WORK TO COMPLETE = Using the records below, repeat exactly the lines from the one holding "The target, DNA" through the one holding "Predicted starting complex, target", both ends included, and no others.

SOURCE INFORMATION =
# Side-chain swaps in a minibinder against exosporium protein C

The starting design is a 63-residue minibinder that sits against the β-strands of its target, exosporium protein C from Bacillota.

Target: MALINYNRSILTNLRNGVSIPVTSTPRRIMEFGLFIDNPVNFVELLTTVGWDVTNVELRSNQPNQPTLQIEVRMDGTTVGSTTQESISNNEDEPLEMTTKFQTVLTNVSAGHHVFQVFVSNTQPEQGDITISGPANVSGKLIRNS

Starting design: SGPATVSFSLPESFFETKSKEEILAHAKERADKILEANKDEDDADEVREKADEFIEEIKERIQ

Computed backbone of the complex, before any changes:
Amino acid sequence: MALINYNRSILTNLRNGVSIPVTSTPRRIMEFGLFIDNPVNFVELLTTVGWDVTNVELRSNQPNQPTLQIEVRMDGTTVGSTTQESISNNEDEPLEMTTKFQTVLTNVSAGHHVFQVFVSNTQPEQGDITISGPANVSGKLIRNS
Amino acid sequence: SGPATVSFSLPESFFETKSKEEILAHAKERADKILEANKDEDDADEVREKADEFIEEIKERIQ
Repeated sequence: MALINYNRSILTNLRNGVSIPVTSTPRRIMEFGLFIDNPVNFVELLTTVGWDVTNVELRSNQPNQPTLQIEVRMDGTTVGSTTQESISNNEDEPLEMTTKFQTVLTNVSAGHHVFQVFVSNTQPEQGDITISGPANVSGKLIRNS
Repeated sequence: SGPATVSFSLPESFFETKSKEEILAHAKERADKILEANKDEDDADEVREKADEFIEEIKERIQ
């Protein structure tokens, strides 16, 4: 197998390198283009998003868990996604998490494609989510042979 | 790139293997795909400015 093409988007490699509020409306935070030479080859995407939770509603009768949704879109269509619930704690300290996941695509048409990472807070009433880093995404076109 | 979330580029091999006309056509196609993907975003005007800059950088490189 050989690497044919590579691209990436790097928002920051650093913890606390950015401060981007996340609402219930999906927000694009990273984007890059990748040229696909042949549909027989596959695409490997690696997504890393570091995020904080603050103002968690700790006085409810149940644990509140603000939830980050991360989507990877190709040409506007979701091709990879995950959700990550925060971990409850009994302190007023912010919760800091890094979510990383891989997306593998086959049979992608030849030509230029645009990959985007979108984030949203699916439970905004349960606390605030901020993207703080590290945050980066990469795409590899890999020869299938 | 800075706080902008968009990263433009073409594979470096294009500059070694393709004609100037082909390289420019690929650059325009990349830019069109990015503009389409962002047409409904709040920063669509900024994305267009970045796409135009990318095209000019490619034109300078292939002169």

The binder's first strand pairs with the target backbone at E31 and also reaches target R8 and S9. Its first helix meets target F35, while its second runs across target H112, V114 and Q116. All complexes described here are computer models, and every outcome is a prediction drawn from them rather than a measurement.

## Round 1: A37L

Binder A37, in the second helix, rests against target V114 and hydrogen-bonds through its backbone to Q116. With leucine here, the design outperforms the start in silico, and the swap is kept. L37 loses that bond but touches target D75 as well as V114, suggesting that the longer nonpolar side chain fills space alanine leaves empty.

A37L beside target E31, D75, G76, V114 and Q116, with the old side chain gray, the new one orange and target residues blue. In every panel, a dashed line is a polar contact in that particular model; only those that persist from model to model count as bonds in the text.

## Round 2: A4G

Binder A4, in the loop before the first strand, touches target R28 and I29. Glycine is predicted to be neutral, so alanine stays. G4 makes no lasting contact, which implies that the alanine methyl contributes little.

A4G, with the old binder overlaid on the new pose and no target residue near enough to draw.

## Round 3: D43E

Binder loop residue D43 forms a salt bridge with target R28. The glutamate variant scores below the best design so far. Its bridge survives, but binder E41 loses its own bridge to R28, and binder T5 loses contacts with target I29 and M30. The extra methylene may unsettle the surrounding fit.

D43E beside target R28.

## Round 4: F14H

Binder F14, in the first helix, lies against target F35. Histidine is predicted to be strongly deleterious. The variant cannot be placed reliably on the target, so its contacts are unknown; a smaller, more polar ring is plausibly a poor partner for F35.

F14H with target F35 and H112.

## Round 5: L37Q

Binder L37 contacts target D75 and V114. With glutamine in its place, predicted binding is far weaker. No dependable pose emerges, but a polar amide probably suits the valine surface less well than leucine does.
---
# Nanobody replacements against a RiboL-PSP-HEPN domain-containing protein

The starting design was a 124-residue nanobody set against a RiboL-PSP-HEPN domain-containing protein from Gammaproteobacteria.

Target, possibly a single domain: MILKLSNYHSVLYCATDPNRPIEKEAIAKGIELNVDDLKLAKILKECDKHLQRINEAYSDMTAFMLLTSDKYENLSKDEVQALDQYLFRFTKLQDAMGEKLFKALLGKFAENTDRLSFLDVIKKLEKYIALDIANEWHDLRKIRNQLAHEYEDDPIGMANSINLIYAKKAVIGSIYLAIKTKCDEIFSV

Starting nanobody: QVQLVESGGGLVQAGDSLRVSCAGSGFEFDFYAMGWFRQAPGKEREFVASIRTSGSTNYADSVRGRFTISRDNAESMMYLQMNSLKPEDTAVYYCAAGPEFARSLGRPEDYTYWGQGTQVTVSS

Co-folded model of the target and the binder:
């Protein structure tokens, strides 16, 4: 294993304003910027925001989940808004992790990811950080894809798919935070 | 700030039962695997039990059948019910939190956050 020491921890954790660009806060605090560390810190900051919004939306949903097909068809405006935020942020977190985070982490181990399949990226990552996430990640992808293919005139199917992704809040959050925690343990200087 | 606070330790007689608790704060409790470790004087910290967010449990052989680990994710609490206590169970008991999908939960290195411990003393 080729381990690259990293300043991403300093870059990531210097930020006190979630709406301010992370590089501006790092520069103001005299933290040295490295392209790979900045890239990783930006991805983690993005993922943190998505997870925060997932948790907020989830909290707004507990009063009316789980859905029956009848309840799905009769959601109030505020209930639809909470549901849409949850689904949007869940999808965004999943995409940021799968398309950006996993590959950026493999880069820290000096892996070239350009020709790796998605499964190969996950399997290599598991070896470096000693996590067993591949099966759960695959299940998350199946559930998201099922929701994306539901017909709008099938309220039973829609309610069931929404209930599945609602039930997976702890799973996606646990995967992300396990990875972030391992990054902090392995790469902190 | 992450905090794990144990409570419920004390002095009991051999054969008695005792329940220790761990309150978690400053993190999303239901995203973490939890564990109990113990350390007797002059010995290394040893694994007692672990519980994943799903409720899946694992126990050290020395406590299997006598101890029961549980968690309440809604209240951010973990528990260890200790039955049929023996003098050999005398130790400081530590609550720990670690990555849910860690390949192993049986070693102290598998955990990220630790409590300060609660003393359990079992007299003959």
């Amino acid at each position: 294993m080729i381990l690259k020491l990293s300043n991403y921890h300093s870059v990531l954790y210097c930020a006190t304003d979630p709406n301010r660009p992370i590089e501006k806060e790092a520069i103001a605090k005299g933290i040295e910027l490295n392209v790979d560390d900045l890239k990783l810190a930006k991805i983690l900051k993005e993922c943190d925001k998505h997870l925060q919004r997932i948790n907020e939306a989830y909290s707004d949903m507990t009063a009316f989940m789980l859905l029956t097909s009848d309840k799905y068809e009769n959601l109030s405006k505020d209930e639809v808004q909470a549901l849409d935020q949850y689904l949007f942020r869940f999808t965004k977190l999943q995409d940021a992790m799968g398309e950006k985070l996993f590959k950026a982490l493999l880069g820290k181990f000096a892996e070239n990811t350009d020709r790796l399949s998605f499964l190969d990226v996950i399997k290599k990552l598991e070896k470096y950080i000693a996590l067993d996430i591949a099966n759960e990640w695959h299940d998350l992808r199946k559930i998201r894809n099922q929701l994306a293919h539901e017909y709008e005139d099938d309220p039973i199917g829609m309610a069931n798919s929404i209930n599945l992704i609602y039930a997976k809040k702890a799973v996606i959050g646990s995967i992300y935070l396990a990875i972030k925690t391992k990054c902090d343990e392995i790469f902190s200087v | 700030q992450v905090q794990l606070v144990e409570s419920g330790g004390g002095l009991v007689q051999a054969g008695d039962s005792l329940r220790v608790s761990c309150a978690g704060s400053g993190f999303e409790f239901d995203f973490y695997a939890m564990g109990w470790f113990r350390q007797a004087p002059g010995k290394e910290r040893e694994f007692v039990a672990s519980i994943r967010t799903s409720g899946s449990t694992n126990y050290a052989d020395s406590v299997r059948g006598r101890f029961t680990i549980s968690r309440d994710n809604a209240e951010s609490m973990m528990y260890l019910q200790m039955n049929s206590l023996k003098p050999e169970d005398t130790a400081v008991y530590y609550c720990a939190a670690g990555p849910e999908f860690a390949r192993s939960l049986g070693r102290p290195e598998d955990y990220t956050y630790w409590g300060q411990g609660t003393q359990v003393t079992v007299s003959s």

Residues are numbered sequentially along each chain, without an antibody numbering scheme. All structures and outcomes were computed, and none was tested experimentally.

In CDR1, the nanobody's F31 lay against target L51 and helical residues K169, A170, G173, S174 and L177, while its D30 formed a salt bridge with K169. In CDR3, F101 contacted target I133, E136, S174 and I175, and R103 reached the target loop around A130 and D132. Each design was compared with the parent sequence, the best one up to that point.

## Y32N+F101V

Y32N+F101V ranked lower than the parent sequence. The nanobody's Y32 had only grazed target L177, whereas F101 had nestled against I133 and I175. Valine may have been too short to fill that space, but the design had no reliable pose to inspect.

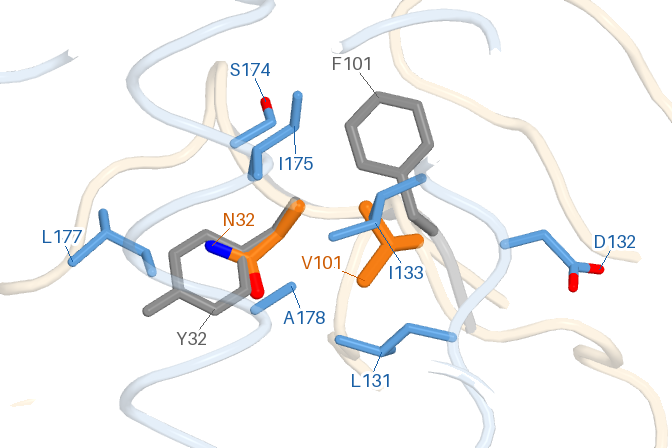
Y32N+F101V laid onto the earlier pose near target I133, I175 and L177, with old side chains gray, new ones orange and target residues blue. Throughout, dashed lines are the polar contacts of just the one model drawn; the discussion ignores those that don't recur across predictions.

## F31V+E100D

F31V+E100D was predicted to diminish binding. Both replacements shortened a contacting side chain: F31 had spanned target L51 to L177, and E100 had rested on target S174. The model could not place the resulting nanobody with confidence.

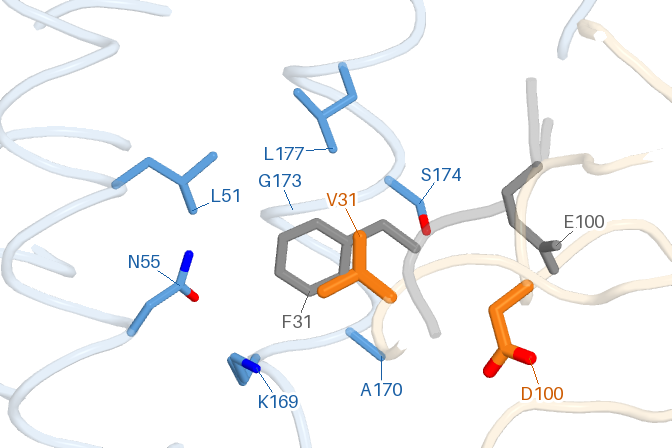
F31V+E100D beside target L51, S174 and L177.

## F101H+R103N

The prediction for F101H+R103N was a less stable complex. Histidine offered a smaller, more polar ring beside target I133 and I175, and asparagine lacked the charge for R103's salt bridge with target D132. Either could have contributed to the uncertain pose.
* * *
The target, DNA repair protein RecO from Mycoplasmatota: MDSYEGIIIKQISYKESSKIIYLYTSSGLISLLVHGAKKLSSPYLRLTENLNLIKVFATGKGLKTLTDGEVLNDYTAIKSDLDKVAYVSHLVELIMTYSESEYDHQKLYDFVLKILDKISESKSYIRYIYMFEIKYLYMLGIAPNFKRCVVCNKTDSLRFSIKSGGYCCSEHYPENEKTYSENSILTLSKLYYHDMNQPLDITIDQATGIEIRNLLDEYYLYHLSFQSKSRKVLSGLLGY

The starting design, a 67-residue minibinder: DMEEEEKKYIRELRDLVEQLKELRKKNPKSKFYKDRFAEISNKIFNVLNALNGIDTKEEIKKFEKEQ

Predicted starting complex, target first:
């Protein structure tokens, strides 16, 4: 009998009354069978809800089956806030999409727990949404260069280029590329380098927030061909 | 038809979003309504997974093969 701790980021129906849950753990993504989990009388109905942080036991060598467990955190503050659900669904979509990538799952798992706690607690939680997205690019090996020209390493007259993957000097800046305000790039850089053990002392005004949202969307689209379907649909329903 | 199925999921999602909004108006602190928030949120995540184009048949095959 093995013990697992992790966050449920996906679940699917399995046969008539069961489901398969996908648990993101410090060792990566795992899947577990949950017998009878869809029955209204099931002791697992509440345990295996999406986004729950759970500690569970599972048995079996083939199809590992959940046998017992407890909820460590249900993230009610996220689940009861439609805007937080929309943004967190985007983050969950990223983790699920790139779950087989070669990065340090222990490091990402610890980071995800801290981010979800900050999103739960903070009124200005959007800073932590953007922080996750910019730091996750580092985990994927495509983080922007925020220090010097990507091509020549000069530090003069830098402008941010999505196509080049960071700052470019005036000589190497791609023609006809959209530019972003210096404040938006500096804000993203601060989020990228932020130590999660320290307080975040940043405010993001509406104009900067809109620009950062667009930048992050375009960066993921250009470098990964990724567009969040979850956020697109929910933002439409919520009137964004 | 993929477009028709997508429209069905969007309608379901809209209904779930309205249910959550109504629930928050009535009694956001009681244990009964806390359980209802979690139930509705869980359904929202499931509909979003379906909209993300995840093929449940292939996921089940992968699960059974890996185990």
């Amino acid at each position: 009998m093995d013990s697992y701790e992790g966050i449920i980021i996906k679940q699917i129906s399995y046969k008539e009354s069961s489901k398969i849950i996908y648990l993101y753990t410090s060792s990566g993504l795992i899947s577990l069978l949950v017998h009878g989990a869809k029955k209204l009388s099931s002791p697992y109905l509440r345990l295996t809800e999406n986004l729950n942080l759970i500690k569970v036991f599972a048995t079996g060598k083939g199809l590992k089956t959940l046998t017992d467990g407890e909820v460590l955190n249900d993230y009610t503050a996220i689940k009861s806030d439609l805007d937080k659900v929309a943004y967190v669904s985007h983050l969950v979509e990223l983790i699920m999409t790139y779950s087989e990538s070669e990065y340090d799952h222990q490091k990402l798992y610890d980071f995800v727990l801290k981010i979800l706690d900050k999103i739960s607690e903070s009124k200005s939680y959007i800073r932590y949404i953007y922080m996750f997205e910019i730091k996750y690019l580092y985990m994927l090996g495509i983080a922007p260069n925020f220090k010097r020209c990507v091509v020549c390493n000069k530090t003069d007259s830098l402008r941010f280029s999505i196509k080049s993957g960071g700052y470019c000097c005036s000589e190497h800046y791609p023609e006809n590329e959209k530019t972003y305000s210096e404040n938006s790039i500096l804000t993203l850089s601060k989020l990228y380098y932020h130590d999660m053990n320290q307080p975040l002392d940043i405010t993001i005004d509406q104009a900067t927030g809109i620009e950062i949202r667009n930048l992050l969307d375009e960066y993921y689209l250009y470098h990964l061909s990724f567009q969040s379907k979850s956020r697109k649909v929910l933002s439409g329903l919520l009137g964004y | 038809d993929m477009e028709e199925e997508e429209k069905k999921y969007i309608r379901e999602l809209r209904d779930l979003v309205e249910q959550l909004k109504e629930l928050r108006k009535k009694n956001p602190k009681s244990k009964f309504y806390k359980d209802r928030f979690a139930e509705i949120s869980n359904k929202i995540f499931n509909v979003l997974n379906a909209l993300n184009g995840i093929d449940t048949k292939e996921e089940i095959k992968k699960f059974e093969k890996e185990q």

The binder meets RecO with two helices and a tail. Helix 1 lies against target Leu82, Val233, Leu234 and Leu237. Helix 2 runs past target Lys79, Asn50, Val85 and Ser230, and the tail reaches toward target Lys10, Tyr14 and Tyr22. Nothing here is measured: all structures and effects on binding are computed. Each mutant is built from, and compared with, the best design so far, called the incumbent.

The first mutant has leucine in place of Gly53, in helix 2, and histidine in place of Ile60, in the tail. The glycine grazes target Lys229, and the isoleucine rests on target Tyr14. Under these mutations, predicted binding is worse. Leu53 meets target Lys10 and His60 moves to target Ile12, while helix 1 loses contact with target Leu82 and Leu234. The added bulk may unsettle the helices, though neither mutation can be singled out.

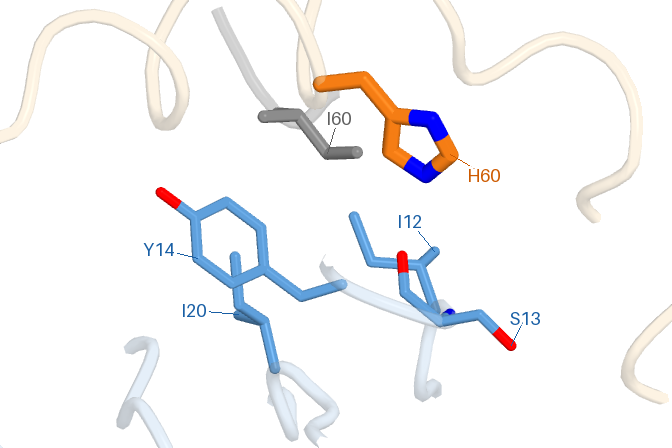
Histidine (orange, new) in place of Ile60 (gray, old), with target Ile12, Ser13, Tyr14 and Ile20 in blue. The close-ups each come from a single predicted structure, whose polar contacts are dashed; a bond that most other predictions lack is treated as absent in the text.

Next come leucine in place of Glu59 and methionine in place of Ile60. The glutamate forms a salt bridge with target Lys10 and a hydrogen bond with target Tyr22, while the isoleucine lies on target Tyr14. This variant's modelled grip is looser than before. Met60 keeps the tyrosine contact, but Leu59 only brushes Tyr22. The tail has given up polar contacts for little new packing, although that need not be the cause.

FINAL ANSWER =
The target, DNA repair protein RecO from Mycoplasmatota: MDSYEGIIIKQISYKESSKIIYLYTSSGLISLLVHGAKKLSSPYLRLTENLNLIKVFATGKGLKTLTDGEVLNDYTAIKSDLDKVAYVSHLVELIMTYSESEYDHQKLYDFVLKILDKISESKSYIRYIYMFEIKYLYMLGIAPNFKRCVVCNKTDSLRFSIKSGGYCCSEHYPENEKTYSENSILTLSKLYYHDMNQPLDITIDQATGIEIRNLLDEYYLYHLSFQSKSRKVLSGLLGY

The starting design, a 67-residue minibinder: DMEEEEKKYIRELRDLVEQLKELRKKNPKSKFYKDRFAEISNKIFNVLNALNGIDTKEEIKKFEKEQ

Predicted starting complex, target first:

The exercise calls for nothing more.